[Data entries]

- Opening Delimiter -

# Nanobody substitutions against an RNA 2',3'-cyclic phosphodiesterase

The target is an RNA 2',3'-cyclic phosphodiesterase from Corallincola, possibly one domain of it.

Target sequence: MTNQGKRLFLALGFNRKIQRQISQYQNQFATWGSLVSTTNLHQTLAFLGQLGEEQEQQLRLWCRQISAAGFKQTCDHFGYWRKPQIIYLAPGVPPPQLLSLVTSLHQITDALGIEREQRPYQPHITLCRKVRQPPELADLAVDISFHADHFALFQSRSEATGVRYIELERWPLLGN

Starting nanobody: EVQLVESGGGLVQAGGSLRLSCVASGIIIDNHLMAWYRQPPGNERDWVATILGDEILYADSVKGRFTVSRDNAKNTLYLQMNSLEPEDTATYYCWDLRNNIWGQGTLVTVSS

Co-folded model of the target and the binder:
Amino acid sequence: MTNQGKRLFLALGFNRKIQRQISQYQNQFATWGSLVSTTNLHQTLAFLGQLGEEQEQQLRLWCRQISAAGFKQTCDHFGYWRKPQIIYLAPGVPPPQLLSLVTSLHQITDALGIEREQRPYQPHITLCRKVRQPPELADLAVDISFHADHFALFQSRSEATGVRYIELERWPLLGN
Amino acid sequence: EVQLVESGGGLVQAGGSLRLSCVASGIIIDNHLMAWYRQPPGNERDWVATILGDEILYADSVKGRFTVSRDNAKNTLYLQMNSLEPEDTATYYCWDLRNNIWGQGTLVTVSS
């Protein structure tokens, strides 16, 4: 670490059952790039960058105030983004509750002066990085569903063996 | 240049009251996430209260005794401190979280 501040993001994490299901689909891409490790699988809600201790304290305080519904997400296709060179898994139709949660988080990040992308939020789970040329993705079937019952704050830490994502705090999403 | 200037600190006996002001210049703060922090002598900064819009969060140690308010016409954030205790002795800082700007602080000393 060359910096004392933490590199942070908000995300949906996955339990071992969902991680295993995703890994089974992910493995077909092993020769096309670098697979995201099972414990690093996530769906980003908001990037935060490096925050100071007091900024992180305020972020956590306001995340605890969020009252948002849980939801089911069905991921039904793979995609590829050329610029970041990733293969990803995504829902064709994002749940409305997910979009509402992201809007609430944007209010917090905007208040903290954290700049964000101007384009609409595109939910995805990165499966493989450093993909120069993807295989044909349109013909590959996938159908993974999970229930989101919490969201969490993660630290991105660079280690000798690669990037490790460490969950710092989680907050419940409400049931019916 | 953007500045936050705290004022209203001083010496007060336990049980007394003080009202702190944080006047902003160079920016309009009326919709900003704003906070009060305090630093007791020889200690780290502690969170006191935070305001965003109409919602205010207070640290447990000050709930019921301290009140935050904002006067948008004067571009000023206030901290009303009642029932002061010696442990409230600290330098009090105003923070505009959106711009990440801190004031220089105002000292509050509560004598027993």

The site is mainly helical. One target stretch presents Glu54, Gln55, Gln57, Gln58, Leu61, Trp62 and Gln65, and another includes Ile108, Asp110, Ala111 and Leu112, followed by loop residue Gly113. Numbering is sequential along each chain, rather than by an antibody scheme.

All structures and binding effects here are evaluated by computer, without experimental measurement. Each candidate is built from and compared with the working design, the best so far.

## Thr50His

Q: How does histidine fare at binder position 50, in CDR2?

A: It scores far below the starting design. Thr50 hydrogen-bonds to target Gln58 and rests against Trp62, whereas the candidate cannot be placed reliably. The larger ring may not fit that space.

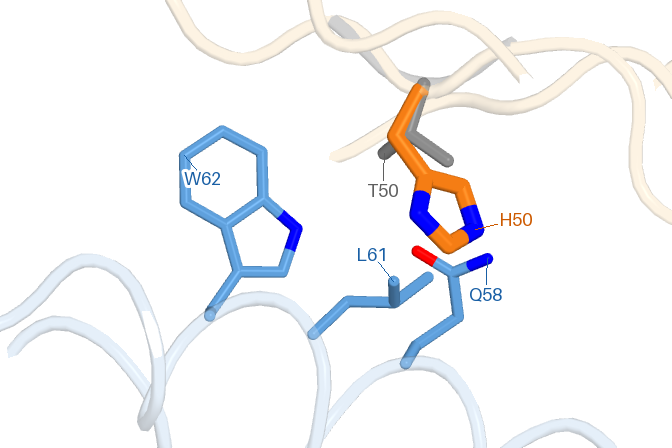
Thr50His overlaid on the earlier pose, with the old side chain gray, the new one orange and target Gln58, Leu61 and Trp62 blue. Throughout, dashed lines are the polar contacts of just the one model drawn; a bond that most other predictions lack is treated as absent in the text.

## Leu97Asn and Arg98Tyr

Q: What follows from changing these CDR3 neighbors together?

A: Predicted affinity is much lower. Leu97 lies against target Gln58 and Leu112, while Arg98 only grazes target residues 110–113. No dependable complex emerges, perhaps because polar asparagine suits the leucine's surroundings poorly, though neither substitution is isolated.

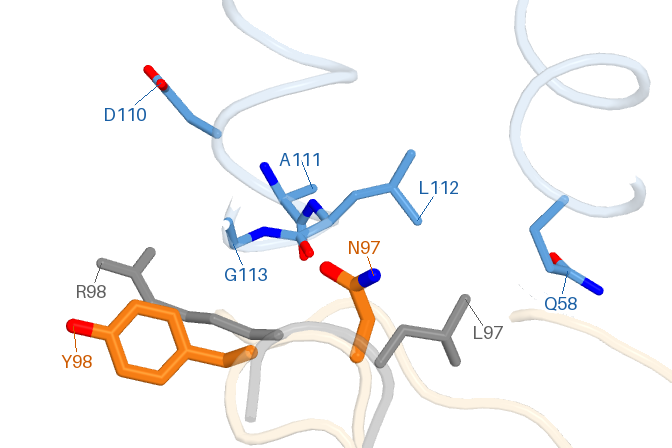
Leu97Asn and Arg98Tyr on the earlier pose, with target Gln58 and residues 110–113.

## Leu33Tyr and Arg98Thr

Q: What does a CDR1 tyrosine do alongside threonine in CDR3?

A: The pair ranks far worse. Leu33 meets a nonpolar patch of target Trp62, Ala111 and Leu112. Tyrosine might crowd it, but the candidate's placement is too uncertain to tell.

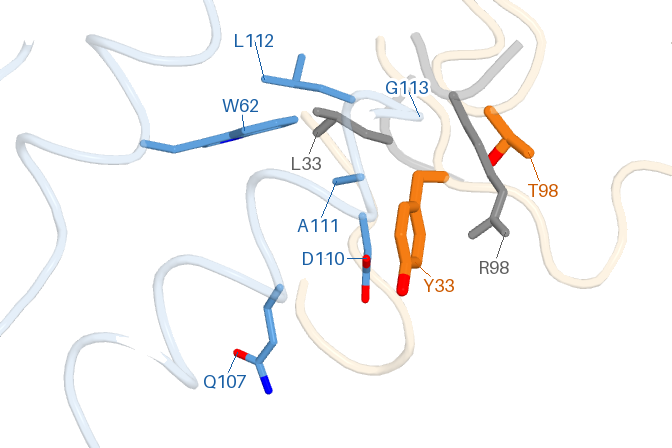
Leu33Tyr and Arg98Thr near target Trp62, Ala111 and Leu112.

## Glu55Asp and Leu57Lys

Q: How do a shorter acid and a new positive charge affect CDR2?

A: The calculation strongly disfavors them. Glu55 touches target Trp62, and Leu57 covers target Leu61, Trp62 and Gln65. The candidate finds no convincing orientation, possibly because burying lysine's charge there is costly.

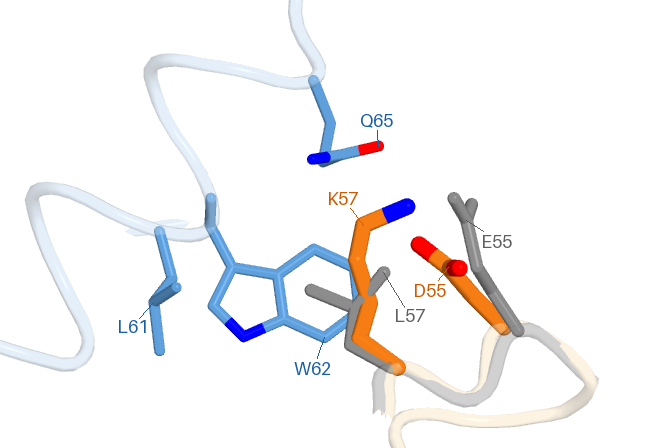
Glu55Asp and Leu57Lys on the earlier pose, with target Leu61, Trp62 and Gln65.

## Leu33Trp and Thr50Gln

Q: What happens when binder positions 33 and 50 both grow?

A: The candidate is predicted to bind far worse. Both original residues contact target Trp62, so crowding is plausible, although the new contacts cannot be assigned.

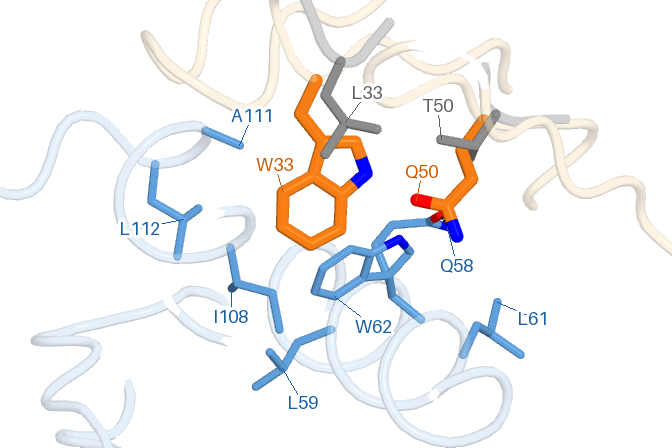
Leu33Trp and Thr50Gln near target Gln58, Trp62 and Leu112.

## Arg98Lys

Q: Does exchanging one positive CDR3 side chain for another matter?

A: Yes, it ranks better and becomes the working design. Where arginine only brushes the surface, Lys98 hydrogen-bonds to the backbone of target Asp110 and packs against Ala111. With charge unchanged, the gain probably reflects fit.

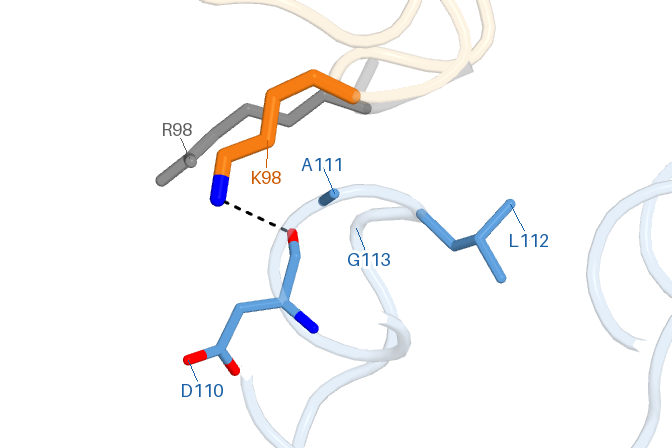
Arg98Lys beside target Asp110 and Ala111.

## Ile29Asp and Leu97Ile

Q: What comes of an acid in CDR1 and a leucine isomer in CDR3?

- Closing Delimiter -

- [Your goal]:
Of the lines above, quote exactly those from the one with "Leu33Tyr and Arg98Thr near" through the one with "Q: What happens", ends included; pictures stay out.

- [Answer area]:
Leu33Tyr and Arg98Thr near target Trp62, Ala111 and Leu112.

## Glu55Asp and Leu57Lys

Q: How do a shorter acid and a new positive charge affect CDR2?

A: The calculation strongly disfavors them. Glu55 touches target Trp62, and Leu57 covers target Leu61, Trp62 and Gln65. The candidate finds no convincing orientation, possibly because burying lysine's charge there is costly.

Glu55Asp and Leu57Lys on the earlier pose, with target Leu61, Trp62 and Gln65.

## Leu33Trp and Thr50Gln

Q: What happens when binder positions 33 and 50 both grow?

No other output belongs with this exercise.